Of course, the state is never short of academics willing and eager to advise more and more spending, especially during recessionary or fragile economic landscapes. Keynesian interventionalists argue that withdrawing government support during downturns can hinder efforts to build a sustainable recovery. What they routinely forget, or misunderstand, is that state-sponsored “productivity” is not really productivity at all, but rather an opportunity cost to the private sector. A dollar spent hiring a post office clerk or, indeed, any molly-coddled rubber stamper is (at least) a dollar that real businesses can’t then put to better, more efficient use elsewhere. Although government spending shows up in the GDP figure as a net positive, it really ought to be tallied as a minus.
These agreements aside for the moment, the immediate impediment to slicing too deeply into public sector finances in countries like the UK is that so many citizens have their fingers on the cutting board.
Over the past thirteen years – since the Labor government first came to power in 1997 – the number of public sector employees increased in the UK by almost 1 million, with government jobs now accounting for more than one-fifth of the total workforce. Public sector wages are also rising at almost three times the pace as in the private sector and, last year, average compensation for state workers actually eclipsed that of their private sector counterparts. And that’s just the beginning. Public sector workers enjoy a bevy of additional financial and lifestyle advantages. On average, they retire 7 years earlier than those in the private sector, work fewer hours (35 per week), take three to four more paid days off annually and receive employer pension contributions worth 19.4% of their wages, more than three times the 6% average contributions afforded in the private workplace. And yet, despite these comparative advantages (or perhaps because of them) productivity in the UK’s public sector actually fell by 3.4% in the 10 years from 1997 – compared with an increase of 28% in the private sector over the same period.
Unfortunately for those seeking to push through spending cuts, it’s virtually impossible to get rid of a public employee once you’ve got one on the books.
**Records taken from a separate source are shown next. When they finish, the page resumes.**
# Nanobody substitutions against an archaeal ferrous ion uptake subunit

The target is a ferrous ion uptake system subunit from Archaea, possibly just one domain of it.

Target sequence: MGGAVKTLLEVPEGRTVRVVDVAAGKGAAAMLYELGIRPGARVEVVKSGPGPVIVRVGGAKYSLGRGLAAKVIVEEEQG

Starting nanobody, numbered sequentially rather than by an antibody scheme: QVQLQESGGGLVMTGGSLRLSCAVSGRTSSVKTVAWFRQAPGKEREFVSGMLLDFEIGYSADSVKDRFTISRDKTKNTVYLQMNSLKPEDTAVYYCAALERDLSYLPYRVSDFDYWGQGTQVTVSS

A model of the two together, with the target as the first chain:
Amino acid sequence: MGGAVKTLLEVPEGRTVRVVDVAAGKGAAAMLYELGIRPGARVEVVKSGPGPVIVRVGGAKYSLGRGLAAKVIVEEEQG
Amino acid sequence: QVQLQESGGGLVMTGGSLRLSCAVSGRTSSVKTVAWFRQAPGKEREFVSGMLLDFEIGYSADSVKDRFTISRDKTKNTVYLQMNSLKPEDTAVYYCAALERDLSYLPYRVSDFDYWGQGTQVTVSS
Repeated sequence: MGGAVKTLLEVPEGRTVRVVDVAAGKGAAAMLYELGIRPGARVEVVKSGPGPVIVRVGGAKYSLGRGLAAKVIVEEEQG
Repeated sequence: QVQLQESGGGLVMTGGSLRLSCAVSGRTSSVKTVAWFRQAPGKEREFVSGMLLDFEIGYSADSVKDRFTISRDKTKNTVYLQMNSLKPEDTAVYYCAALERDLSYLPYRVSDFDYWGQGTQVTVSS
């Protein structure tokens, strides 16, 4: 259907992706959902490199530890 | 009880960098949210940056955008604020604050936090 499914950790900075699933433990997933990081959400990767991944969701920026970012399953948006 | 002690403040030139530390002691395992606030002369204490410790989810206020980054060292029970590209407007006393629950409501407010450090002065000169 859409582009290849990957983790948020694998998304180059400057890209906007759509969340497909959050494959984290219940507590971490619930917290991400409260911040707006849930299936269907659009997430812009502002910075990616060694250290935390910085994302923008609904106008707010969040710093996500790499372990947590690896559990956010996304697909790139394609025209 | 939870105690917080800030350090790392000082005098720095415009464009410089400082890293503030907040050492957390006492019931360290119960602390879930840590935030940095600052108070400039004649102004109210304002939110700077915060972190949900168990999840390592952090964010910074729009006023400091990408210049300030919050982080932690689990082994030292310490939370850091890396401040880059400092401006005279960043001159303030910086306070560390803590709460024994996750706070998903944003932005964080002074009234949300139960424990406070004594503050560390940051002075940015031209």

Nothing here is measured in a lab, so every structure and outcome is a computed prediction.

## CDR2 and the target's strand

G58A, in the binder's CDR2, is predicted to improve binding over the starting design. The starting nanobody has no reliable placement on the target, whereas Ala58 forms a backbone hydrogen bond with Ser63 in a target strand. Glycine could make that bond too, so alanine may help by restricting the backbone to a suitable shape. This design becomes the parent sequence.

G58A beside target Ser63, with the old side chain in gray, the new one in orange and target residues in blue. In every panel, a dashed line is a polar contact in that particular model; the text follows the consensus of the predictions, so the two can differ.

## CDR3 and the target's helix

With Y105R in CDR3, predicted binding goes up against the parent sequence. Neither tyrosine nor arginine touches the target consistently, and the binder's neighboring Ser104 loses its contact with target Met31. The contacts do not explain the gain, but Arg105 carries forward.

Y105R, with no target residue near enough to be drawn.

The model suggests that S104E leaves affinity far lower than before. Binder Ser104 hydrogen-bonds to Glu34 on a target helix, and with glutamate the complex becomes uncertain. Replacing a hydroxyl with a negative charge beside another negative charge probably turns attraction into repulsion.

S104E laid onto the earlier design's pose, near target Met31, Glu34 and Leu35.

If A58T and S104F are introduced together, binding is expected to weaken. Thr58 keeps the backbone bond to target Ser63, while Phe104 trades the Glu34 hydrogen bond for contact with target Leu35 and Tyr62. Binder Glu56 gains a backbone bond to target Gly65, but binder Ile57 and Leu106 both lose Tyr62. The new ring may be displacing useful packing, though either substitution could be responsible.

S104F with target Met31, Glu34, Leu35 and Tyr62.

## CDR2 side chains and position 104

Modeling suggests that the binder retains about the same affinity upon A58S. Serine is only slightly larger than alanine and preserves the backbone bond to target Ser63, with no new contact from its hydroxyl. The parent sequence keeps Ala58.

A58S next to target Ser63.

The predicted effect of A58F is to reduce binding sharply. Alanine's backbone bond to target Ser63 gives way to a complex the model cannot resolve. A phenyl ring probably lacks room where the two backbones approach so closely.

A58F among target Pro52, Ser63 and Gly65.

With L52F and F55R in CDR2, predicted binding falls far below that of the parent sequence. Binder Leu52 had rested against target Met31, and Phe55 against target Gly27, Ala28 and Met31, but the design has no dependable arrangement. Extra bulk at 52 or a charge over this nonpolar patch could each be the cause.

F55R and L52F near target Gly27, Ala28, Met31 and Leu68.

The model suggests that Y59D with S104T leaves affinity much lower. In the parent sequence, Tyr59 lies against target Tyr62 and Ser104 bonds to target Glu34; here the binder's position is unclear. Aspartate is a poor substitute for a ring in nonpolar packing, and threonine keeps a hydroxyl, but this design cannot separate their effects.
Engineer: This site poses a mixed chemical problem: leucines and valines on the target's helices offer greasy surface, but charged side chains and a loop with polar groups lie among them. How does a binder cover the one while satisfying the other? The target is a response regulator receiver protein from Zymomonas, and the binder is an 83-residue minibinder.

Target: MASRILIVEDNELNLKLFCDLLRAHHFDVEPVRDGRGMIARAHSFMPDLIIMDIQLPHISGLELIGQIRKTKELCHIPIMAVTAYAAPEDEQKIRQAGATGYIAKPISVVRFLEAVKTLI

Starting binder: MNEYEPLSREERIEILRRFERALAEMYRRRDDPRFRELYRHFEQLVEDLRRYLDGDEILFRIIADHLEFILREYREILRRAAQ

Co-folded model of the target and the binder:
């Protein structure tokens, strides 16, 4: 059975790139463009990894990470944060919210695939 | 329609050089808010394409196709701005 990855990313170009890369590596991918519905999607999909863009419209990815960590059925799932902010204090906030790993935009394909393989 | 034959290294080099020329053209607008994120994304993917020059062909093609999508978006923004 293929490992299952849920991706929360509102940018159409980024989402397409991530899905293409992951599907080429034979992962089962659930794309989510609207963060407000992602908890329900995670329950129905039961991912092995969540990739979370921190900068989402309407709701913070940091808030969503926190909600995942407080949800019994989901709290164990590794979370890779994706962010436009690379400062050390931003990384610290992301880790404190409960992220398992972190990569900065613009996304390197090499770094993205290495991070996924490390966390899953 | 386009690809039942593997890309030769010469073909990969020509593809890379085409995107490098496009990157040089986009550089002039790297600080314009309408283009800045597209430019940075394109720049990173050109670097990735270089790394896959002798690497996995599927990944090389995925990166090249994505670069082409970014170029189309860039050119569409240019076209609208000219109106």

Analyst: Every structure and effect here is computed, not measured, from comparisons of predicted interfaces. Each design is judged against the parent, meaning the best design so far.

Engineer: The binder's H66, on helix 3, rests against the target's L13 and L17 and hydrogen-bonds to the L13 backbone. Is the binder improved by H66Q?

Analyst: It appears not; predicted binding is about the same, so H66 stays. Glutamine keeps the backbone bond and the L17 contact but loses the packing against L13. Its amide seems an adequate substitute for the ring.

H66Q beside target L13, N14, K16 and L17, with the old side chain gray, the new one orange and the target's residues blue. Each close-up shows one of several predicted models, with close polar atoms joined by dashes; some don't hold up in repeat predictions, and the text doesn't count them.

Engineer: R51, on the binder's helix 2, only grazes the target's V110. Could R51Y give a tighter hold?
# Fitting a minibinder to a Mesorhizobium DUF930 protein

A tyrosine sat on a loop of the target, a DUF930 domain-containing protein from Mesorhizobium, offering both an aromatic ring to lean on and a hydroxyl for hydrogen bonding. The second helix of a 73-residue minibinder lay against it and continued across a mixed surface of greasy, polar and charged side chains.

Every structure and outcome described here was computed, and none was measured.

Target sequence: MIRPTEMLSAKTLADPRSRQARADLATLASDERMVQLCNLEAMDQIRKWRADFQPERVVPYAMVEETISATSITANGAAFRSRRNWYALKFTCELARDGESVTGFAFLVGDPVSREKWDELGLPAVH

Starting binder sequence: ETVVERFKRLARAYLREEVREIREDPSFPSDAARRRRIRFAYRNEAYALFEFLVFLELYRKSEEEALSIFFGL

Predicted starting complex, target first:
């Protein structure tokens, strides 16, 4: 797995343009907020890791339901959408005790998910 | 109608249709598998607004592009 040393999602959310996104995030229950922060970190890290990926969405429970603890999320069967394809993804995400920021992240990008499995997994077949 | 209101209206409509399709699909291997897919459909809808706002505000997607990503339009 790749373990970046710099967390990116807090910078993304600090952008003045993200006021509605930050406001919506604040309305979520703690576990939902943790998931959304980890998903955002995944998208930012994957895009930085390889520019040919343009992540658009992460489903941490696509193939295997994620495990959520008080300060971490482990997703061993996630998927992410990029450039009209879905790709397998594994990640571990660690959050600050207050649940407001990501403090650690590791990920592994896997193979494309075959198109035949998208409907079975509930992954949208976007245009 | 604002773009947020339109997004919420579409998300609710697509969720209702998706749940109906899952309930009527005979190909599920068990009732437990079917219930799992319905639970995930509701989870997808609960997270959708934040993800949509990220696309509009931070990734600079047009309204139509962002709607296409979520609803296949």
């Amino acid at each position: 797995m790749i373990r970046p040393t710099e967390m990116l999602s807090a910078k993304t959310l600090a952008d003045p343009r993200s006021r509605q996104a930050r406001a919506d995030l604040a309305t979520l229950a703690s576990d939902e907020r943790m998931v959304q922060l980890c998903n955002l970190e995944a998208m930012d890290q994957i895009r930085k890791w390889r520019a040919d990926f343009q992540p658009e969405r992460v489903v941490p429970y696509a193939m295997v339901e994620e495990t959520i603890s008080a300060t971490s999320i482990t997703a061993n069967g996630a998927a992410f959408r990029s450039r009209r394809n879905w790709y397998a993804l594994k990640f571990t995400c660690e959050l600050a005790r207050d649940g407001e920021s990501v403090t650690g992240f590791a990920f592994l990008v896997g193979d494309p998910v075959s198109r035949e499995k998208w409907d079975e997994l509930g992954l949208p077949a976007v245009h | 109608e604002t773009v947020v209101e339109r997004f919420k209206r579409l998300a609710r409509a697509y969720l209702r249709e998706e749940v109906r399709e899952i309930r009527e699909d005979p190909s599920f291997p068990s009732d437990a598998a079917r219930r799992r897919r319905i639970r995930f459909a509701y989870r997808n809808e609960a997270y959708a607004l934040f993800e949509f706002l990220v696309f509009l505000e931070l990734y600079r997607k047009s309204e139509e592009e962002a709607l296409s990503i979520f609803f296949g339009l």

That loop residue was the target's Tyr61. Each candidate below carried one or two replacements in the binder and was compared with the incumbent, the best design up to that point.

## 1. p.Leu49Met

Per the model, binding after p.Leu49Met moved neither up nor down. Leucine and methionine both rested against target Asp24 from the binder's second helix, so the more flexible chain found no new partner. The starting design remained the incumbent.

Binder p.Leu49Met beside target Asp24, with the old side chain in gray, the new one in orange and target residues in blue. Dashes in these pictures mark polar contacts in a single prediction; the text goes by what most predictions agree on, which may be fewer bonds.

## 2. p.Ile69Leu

In the two years following the collapse of Northern Rock (seen by some as Britain’s “Lehman Bros. moment”) in late 2007, the state increased its workforce by some 300,000 members. The private sector, by contrast, took the axe to almost a million jobs last year alone.
Nevertheless, The Institute of Fiscal Studies, a British economic research institute, estimates government departments vulnerable to cutbacks will face reductions of 8.4% during the coming financial year. Our guess is that’s not going to go over well. As we’ve seen in Greece and, more recently, in Spain, workers without fingers have a tendency to march in the streets, burn buildings and cause social unrest. Indeed, before the recent election, Bank of England governor Mervyn King is said to have warned that any party seeking to enact ambitious spending cuts would face a public outrage so severe it would see them ousted from power for an entire generation.
Like their counterparts in neighboring, faltering Club Med economies, England’s would-be budget butchers have some tough choices to make in the coming months. Today the cleaver…tomorrow the guillotine.